Charles Henry Christian (July 29, 1916 – March 2, 1942) was an American swing and jazz guitarist. He was among the first electric guitarists and was a key figure in the development of bebop and cool jazz. He gained national exposure as a member of the Benny Goodman Sextet and Orchestra from August 1939 to June 1941. His single-string technique, combined with amplification, helped bring the guitar out of the rhythm section and into the forefront as a solo instrument. For this, he is often credited with leading to the development of the lead guitar role in musical ensembles and bands.

Christian was born in Bonham, Texas. His family moved to Oklahoma City, Oklahoma, when he was a small child.
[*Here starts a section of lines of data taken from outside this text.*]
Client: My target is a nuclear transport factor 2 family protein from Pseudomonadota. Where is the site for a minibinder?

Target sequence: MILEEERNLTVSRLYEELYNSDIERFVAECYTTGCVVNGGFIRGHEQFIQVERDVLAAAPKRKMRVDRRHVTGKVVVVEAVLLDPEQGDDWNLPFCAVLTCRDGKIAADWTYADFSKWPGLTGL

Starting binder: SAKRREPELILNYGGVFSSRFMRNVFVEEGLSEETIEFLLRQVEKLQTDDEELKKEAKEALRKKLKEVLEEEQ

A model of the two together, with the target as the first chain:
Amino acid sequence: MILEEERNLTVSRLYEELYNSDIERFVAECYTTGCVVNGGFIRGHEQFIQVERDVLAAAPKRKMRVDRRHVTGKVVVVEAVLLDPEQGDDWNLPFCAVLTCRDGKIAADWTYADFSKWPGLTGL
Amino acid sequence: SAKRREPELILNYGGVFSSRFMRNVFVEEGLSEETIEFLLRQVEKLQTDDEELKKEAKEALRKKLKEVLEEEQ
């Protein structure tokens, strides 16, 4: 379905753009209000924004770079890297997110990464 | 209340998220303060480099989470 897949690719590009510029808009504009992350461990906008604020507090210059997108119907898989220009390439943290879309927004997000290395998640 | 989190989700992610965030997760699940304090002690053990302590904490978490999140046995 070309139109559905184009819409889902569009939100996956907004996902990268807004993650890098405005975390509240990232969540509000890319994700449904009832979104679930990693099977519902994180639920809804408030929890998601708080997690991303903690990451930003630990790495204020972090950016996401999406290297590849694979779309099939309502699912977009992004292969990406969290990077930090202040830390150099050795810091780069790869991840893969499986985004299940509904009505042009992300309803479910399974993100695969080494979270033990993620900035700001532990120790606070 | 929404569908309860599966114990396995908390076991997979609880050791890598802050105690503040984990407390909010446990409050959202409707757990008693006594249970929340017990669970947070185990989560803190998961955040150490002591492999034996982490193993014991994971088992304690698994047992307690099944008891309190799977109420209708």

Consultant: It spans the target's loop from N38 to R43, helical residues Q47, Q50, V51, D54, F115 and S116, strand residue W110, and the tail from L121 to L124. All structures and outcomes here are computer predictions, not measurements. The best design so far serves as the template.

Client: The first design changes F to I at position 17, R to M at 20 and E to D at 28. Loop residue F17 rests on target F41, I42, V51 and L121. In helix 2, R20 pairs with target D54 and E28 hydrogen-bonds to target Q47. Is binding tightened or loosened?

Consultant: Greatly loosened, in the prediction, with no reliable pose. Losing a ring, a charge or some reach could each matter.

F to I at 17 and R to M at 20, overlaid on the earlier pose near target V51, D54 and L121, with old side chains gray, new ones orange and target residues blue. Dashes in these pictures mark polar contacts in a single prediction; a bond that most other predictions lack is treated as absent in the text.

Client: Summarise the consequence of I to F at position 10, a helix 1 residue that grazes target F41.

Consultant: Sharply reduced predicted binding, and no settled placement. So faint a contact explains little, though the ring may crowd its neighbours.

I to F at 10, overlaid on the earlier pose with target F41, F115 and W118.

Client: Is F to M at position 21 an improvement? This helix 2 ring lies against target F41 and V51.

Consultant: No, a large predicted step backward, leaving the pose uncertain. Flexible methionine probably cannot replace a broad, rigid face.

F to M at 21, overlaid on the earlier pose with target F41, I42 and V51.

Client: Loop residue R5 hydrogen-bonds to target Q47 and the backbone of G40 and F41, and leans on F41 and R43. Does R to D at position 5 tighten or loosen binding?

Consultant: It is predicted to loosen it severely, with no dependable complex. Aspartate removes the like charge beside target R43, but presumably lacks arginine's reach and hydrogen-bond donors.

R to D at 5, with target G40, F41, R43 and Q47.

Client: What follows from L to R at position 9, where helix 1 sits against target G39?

His parents were musicians. He had two brothers: Edward, born in 1906, and Clarence, born in 1911. Edward, Clarence, and Charlie were all taught music by their father, Clarence Henry Christian. Clarence Henry was struck blind by fever, and in order to support the family he and the boys worked as buskers, on what the Christians called "busts." He would have them lead him into the better neighborhoods, where they would perform for cash or goods. When Charles was old enough to go along, he first entertained by dancing. Later he learned to play the guitar, inheriting his father's instruments upon his death when Charles was 12.
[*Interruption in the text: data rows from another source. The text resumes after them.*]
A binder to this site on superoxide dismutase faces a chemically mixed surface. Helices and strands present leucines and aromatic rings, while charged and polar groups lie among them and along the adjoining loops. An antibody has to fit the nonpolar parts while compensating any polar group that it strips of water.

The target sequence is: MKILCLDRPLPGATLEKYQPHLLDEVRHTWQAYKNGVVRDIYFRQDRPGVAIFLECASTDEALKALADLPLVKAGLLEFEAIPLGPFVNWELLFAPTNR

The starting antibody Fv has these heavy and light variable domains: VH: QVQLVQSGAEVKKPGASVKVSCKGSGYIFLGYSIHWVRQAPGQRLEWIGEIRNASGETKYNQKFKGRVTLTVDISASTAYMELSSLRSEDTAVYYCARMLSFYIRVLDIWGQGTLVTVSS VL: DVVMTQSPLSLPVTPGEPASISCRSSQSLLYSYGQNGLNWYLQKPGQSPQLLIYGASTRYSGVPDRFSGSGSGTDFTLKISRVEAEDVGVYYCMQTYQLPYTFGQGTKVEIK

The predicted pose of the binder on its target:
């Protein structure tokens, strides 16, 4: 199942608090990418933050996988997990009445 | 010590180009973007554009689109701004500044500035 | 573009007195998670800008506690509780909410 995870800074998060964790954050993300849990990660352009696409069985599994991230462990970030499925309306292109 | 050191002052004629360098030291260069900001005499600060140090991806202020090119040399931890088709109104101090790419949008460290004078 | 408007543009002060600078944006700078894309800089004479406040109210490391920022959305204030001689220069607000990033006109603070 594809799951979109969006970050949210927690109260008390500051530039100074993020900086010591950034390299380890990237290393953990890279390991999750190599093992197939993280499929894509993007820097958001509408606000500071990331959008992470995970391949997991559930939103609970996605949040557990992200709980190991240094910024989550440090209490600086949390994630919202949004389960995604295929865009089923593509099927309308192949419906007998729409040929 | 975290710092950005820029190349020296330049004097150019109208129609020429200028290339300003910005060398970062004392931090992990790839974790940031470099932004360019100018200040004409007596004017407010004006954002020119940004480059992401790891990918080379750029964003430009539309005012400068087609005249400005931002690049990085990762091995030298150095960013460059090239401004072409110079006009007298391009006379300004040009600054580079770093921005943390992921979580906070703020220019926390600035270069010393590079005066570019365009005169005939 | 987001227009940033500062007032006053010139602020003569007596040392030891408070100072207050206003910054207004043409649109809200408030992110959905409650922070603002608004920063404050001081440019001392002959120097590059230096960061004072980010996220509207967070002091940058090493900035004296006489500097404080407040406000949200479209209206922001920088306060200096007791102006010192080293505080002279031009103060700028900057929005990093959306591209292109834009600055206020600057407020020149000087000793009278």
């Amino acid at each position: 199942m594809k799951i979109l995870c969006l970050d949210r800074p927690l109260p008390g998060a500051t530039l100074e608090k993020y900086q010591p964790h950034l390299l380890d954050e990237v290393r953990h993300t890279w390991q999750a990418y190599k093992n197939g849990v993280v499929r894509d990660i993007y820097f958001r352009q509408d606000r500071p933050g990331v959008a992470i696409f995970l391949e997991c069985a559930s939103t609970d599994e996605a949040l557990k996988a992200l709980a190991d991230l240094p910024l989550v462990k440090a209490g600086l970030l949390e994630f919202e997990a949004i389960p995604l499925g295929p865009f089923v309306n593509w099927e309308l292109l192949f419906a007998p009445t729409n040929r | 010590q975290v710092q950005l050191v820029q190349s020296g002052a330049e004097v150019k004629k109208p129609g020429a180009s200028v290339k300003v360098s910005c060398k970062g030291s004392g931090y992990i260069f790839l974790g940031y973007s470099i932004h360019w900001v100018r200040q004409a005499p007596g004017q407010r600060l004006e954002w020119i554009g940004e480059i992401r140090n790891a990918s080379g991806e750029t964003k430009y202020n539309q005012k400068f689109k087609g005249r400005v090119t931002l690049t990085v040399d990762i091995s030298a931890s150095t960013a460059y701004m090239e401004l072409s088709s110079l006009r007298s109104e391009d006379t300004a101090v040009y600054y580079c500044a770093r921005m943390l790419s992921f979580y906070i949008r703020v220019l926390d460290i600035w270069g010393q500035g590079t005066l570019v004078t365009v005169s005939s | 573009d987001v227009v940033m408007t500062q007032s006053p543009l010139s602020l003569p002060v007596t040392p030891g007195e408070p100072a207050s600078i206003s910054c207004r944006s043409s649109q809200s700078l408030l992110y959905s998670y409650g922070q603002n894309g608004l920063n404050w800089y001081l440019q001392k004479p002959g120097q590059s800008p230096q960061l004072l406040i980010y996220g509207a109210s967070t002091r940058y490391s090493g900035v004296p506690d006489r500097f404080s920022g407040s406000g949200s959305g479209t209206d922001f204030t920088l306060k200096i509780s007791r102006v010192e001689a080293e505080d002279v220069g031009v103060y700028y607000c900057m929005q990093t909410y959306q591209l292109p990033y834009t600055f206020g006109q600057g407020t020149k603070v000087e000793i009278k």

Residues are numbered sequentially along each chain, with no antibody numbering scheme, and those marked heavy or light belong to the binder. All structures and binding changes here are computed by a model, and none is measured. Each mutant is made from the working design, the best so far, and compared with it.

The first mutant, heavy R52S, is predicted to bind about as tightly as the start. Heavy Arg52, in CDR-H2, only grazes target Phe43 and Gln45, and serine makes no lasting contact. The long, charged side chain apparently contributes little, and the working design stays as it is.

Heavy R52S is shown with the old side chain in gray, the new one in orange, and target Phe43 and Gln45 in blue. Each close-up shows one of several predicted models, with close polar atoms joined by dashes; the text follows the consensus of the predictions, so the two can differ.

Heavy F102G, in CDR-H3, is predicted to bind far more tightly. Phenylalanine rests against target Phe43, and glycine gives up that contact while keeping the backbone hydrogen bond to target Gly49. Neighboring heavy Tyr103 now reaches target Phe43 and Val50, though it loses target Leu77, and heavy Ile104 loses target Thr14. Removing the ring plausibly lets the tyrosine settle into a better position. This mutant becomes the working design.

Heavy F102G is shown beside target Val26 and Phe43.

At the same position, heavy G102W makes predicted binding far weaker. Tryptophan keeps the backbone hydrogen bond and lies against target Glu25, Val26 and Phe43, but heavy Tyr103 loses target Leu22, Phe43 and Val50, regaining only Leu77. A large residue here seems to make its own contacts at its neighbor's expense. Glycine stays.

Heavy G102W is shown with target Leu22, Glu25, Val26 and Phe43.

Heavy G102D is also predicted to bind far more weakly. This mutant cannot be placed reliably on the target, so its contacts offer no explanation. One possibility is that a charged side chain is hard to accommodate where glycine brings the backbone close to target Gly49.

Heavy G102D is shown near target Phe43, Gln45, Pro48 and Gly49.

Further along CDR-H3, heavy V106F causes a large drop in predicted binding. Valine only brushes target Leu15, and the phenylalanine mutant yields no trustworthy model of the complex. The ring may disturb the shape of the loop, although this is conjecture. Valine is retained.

He attended Douglass School in Oklahoma City, where he was further encouraged in music by an instructor, Zelia N. Breaux. Charles wanted to play tenor saxophone in the school band, but she insisted he try trumpet instead.As he believed playing the trumpet would disfigure his lip, he quit to pursue his interest in baseball, at which he excelled.
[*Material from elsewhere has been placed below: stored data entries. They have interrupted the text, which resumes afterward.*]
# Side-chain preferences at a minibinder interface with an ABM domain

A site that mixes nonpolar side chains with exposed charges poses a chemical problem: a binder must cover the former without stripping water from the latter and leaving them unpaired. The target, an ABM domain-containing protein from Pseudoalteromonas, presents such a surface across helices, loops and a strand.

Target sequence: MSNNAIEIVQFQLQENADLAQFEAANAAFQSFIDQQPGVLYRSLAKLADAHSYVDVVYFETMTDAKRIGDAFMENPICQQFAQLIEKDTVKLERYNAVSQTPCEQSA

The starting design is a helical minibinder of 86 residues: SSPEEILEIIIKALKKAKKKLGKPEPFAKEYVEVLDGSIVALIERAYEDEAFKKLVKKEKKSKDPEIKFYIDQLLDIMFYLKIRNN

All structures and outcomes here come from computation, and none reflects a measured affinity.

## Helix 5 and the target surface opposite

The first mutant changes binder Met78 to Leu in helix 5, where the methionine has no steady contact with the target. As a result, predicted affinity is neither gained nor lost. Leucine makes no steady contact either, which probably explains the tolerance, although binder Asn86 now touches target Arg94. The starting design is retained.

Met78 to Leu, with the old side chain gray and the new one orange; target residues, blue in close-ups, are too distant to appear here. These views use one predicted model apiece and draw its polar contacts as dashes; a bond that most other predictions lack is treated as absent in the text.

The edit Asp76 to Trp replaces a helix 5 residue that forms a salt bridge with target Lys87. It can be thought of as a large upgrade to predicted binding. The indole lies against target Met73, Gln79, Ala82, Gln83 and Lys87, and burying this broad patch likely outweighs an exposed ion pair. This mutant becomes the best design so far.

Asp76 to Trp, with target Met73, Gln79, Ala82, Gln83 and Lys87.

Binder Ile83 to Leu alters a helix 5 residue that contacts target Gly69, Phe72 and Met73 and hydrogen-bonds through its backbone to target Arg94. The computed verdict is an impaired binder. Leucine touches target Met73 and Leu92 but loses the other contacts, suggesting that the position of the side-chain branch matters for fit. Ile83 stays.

In a 1978 interview with biographer Craig McKinney, Clarence Christian said that in the 1920s and 1930s, Edward Christian led a band in Oklahoma City as a pianist and had a shaky relationship with the trumpeter James Simpson. Around 1931, Simpson instructed guitarist "Bigfoot" Ralph Hamilton to secretly school the younger Charles in jazz. Hamilton taught him to solo on three songs, "Rose Room", "Tea for Two", and "Sweet Georgia Brown". When the time was right, he took Charles to one of the many after-hours jam sessions along "Deep Deuce" in Oklahoma City, where Edward's band was performing, and after some encouragement, Edward allowed Charles to play. Edward was surprised that Charles knew the tunes, which were well received by the club.

Charles soon was performing locally and on the road throughout the Midwest, including states as far away as North Dakota and Minnesota. By 1936 he was playing electric guitar and had become a regional attraction. According to the record producer John Hammond, Christian jammed with many of the big-name performers traveling through Oklahoma City, including Teddy Wilson , Art Tatum, and Mary Lou Williams, the pianist for Andy Kirk and His Clouds of Joy.